▼▼▼
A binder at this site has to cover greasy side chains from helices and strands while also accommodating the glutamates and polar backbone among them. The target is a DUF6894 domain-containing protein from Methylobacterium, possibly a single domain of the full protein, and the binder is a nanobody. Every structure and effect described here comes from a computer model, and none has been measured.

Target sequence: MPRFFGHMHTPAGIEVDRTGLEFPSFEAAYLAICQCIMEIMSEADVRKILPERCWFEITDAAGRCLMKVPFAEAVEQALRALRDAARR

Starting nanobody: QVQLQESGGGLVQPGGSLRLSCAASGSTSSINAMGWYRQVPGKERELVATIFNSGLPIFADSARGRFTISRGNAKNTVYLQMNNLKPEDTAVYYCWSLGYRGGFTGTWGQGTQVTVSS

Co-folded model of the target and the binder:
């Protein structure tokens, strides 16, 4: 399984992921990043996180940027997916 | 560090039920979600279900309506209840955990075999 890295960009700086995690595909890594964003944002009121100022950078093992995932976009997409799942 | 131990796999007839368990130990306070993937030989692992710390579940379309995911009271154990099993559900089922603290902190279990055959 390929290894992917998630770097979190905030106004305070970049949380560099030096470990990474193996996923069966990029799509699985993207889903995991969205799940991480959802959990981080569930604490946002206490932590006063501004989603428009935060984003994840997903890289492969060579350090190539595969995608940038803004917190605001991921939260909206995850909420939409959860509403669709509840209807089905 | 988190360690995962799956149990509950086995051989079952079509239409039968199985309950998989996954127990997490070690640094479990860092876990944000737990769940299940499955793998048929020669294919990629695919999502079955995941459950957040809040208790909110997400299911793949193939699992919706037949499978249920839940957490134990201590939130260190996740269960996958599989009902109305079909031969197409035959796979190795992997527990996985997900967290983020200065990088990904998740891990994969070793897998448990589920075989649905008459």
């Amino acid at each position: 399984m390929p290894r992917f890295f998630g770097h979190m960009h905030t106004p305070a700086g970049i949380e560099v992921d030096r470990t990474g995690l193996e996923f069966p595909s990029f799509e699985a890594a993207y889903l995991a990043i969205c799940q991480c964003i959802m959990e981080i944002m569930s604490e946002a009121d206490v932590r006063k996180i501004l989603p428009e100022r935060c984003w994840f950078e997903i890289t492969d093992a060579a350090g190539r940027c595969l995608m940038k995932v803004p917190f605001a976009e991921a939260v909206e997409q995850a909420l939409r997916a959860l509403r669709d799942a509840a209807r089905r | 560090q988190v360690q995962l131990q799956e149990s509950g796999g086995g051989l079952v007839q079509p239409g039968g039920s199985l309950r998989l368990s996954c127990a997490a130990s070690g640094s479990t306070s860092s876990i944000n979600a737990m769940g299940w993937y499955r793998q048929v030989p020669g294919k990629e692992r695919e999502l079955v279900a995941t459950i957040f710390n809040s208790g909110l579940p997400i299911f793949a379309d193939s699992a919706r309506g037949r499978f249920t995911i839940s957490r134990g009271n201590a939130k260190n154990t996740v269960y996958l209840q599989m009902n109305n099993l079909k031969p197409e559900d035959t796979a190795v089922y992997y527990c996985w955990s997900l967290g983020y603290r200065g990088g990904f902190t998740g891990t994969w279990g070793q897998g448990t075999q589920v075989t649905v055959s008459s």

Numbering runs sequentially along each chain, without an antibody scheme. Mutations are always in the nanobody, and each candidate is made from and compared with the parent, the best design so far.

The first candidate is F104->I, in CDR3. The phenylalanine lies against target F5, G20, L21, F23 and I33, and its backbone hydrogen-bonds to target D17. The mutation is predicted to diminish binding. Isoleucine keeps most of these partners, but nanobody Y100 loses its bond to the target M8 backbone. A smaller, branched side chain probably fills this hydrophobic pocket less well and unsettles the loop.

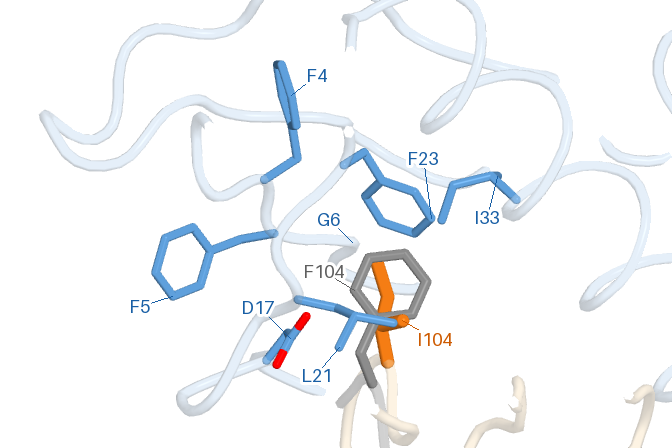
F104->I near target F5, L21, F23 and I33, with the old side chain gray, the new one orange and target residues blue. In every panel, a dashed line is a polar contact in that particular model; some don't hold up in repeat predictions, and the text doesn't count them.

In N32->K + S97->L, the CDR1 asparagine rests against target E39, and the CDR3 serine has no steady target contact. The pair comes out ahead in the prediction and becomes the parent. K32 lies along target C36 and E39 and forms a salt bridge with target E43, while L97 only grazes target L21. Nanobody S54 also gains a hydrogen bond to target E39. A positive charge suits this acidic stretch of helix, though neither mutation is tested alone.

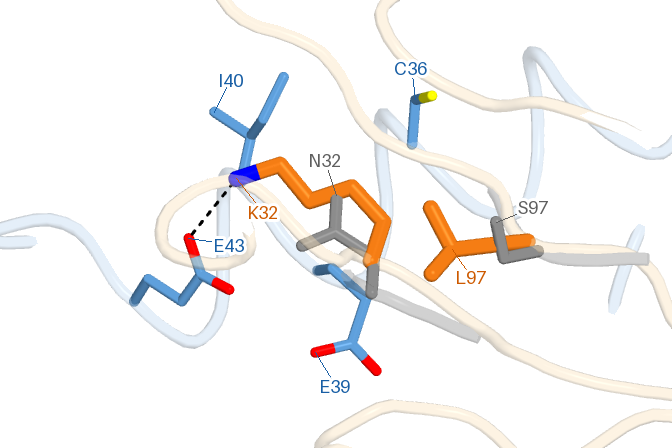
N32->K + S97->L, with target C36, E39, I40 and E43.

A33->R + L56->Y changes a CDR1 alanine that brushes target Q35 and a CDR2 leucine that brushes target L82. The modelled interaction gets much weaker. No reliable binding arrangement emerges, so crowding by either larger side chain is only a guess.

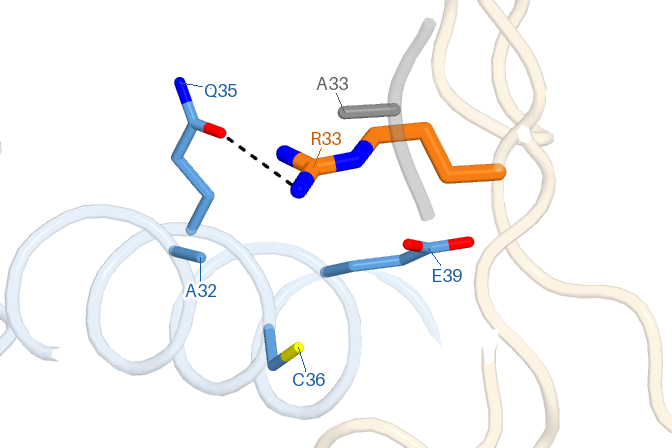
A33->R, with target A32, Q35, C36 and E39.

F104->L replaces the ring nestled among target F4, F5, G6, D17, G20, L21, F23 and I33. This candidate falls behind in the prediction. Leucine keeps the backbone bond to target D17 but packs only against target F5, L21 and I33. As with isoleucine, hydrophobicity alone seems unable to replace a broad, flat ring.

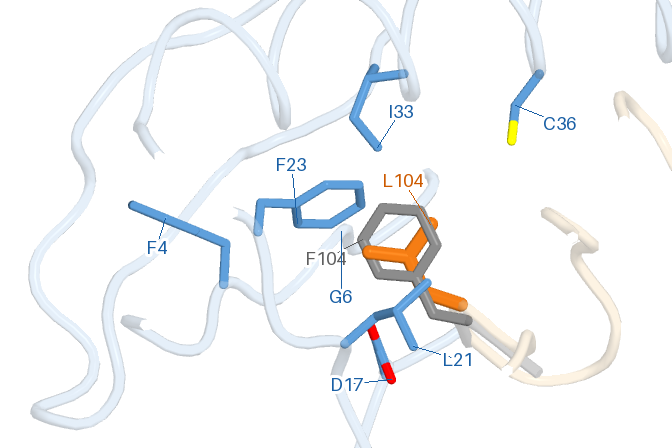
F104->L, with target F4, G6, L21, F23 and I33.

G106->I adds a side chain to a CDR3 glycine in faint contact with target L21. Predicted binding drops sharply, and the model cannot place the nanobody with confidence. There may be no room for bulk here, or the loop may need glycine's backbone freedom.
▲▲▲
▼▼▼
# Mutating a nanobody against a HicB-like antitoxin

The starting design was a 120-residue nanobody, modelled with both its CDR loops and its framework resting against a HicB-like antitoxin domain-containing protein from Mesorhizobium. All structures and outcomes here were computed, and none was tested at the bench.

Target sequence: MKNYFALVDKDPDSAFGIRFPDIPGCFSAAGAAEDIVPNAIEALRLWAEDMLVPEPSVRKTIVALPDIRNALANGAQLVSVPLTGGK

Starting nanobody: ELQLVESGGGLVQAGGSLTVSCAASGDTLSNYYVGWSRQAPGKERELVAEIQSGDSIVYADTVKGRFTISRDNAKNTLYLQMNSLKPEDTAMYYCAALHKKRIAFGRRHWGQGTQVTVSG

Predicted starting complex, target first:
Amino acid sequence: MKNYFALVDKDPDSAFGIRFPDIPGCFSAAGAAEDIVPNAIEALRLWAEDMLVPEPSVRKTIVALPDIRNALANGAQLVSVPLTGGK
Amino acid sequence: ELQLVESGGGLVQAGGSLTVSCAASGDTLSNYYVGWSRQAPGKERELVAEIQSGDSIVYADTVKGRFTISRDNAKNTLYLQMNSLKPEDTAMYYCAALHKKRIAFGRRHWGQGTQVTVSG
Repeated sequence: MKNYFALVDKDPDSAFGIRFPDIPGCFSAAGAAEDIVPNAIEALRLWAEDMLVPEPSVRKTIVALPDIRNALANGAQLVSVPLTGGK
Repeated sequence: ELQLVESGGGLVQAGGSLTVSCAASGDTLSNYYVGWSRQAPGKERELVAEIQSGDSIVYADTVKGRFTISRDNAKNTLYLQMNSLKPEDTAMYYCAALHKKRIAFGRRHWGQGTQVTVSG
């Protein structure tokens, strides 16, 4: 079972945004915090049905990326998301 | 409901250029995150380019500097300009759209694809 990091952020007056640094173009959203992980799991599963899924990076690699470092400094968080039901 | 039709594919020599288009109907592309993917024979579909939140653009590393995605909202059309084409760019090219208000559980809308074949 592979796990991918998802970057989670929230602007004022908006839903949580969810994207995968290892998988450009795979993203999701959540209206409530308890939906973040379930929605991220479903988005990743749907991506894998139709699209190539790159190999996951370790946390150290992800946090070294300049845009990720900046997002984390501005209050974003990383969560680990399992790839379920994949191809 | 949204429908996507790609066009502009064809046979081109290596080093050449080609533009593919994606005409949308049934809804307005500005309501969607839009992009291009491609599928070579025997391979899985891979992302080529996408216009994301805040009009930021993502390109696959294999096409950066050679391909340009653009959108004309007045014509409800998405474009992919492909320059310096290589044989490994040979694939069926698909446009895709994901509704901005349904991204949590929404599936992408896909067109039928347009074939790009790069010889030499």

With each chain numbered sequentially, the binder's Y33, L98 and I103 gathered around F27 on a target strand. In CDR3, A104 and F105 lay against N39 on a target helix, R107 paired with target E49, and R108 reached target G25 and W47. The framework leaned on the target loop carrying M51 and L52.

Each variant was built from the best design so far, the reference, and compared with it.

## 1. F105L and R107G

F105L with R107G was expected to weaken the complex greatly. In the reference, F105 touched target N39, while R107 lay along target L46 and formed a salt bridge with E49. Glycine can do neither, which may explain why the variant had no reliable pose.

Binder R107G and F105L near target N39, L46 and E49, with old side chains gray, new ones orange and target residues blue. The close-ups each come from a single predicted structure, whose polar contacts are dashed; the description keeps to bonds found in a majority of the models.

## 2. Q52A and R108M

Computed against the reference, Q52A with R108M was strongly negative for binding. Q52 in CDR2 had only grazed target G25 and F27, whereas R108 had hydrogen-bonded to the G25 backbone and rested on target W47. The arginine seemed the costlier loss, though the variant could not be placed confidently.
▲▲▲
▼▼▼
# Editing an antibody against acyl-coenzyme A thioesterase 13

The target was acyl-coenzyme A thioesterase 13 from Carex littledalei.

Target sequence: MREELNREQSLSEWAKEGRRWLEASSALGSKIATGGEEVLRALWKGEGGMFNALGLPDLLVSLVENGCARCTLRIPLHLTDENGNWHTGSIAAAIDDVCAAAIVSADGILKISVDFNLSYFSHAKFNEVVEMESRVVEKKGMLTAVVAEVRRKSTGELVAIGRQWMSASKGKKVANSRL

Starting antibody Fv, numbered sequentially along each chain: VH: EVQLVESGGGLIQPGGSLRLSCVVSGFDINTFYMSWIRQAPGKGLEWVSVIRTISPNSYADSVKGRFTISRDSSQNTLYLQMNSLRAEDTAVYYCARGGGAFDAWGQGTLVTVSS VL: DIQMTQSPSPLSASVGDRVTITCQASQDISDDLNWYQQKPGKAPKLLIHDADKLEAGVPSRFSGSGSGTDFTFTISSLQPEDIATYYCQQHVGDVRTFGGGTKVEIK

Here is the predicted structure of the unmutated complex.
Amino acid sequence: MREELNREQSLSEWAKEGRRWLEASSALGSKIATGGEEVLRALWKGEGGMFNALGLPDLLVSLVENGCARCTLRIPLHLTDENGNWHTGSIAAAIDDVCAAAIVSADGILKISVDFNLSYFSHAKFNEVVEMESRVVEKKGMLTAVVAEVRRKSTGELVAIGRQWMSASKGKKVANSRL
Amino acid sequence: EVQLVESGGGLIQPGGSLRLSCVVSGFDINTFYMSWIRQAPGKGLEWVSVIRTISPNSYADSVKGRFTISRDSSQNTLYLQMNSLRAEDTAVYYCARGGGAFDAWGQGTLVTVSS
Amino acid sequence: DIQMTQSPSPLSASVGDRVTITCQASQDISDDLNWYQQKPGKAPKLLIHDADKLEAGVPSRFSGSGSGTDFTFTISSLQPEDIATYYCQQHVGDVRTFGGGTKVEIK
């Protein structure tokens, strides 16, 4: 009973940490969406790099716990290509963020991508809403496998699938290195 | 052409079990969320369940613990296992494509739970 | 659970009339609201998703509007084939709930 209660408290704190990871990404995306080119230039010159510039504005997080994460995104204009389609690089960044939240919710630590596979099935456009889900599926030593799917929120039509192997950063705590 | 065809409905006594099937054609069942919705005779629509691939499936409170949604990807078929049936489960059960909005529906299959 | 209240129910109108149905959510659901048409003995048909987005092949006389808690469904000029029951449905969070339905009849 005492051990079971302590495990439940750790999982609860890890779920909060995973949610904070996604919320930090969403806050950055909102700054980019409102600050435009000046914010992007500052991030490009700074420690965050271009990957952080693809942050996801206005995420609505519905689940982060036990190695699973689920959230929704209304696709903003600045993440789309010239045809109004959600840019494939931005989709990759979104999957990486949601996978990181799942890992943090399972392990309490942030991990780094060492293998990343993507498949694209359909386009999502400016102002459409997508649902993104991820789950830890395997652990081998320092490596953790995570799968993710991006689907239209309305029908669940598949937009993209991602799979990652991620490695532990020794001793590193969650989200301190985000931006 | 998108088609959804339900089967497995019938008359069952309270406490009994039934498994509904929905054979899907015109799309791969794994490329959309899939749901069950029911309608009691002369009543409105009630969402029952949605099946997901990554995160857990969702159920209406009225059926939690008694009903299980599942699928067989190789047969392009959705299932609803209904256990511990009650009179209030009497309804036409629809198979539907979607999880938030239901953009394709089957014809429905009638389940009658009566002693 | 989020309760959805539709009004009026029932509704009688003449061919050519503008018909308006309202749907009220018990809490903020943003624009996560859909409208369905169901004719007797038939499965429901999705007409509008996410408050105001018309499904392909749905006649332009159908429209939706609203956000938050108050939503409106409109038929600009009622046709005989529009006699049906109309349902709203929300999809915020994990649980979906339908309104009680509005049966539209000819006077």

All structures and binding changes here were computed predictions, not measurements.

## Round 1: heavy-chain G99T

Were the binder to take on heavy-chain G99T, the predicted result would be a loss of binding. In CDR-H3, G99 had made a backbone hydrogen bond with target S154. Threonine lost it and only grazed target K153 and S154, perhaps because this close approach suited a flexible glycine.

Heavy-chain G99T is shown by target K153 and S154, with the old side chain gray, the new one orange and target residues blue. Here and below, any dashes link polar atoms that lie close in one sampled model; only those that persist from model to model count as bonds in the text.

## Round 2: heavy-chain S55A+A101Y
▲▲▲
**Prompt:** Tally up the lines holding the word "tested" in the data above, and answer with that figure only.

**Solution for this task:** 2